Diana Villiers Negroponte: “Hugo Chavez was not a friend of the United States, he enjoyed playing us, he enjoyed treating us as an imperial power, but when your competitor goes down, you recognize that he was an extraordinary man. For us it means that the election campaign, which the constitution now requires, must be fair. The opposition and other candidates vying for the presidency should be able to compete in this campaign on an even basis, which means that each party has its appropriate time on the media and that the governing party does not monopolise media time, leaving the opposition fragments. So, a fair campaign is what the United States will ask for.”

Stefan Grobe, euronews: “Despite the country’s oil reserves many Venezuelans live in shanty towns, unemployment is rife and around 60 percent of the population are described as poor.”

Negroponte: “The country today is going through a very serious economic crisis. There are shortages of everything on the shelves of stores: little rice, little milk, little coffee. Medecines are in shortage. Spare parts for machinery, electronics, furniture – it’s all in short supply. So Venezuelans know there is a serious problem that they have to confront and that Chavez’s successor will have to remedy. And that’s going to be very difficult, because for the last few years, Chavez has just used the benefits of the oil company, the national oil company PDVSA as a convenient money bag to distribute favours to his supporters. That time has run out and now the Venezuelan people have to pay and face the piper.”

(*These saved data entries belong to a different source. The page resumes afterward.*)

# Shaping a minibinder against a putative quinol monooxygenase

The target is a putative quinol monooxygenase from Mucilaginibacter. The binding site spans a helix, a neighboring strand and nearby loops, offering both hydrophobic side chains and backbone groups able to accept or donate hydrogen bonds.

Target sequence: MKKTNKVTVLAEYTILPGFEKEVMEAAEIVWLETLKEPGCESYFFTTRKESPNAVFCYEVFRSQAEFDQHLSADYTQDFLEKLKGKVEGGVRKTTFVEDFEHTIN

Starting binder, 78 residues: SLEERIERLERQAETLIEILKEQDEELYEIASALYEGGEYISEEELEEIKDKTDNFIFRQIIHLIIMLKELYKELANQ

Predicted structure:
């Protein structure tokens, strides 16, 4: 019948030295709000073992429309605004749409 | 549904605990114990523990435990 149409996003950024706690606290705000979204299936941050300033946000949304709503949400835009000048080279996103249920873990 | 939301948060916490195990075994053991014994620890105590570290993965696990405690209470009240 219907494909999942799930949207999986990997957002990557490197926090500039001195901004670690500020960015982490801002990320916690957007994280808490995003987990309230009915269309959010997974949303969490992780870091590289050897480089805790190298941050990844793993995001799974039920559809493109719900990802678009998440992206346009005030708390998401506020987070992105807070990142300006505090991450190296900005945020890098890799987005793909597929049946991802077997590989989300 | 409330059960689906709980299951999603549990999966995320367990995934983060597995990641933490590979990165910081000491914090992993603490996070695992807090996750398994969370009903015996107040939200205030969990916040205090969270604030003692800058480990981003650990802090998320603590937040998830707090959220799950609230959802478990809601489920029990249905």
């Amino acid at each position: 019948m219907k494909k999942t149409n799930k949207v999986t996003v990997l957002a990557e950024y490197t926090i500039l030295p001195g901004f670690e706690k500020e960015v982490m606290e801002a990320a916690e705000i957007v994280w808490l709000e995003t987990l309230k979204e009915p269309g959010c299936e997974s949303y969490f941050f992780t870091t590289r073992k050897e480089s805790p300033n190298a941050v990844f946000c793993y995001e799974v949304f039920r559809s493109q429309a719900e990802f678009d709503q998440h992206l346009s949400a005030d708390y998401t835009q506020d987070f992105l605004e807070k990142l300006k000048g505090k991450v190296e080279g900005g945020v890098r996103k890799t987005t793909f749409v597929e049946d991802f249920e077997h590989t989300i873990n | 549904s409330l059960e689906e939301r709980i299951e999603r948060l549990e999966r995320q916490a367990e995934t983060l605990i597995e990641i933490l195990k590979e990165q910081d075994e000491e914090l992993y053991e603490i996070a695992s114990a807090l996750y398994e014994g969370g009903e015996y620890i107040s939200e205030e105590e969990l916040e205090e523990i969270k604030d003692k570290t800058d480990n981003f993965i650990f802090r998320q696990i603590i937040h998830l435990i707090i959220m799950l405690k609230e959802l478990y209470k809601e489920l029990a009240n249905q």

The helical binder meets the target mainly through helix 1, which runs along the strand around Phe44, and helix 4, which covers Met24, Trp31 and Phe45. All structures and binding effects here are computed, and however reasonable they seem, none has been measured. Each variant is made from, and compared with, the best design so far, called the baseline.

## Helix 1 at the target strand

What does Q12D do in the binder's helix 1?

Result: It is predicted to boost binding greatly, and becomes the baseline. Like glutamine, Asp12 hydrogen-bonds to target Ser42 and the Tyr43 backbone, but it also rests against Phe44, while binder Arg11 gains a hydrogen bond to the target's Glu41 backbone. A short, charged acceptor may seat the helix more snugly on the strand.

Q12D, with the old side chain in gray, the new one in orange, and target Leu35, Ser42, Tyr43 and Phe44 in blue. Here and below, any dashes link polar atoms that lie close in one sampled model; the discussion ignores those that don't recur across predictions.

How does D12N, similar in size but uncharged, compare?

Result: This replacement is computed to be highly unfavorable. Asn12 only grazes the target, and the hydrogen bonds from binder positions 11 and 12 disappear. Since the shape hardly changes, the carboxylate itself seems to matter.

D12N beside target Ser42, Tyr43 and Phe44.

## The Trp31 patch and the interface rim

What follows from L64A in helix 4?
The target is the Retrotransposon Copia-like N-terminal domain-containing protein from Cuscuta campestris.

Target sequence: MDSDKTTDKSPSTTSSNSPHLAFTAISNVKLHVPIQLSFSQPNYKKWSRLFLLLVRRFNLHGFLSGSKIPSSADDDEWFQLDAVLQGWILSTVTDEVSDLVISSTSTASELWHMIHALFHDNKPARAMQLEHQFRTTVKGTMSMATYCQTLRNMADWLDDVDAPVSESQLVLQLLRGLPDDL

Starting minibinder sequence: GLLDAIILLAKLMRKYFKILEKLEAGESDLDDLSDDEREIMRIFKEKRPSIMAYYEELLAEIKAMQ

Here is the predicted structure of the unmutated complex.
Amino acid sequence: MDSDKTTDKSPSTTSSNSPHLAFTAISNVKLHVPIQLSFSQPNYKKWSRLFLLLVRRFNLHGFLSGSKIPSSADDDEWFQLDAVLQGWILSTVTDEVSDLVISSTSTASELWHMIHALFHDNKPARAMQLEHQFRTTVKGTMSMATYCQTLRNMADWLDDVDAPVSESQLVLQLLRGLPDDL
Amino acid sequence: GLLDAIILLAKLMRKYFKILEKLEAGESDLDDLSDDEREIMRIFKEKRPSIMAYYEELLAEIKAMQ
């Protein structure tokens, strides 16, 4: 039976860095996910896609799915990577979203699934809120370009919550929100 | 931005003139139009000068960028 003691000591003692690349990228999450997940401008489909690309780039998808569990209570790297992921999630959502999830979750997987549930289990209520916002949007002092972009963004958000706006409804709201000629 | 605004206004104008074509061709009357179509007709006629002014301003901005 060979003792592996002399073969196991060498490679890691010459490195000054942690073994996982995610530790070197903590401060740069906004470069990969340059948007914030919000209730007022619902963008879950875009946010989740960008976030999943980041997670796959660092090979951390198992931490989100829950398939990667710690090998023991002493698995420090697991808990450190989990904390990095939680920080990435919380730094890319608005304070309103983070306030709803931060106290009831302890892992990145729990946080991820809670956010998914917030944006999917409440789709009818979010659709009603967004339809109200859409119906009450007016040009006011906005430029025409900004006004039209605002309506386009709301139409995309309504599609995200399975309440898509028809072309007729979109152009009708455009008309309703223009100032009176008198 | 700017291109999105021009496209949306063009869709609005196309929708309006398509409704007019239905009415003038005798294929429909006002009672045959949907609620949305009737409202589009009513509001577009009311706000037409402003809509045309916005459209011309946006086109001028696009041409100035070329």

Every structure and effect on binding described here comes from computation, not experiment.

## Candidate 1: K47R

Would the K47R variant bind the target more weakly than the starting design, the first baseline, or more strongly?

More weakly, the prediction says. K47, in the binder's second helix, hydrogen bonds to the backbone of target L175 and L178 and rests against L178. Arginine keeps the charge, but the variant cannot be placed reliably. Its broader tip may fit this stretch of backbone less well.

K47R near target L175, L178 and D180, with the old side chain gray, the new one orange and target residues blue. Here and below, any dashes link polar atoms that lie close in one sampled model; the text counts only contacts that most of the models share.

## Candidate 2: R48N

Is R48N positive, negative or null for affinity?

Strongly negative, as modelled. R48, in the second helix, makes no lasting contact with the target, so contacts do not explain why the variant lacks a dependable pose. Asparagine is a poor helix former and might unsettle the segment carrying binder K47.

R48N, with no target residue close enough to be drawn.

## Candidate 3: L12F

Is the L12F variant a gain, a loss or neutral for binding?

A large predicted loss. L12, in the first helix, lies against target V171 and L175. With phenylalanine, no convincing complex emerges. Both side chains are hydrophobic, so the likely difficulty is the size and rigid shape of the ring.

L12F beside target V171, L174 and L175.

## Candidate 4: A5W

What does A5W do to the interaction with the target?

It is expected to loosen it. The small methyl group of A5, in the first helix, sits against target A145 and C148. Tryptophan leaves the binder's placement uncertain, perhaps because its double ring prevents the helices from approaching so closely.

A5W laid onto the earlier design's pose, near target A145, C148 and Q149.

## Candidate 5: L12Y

euronews: “Chavistas claim that his nationalisation of the oil sector has helped the poor to benefit from the trickle down from export revenues.”

Negroponte: “A populist leader needs some unifying theme around which his followers can gather. Anti-imperialism, anti-Americanism was convenient to them. Whether the successor will continue that is not certain, principally because Venezuelan oil is sold to US refineries. Venezuela needs, believe it or not, food that it purchases from the United States. So, strong relations with US investors and US companies is essential for Venezuela to get out of its economic crisis. We can deal with a certain amount of rhetoric, but at one time you have got to be realistic. And I would argue that, post-Chavez, a dose of realism would do well for Venezuela.”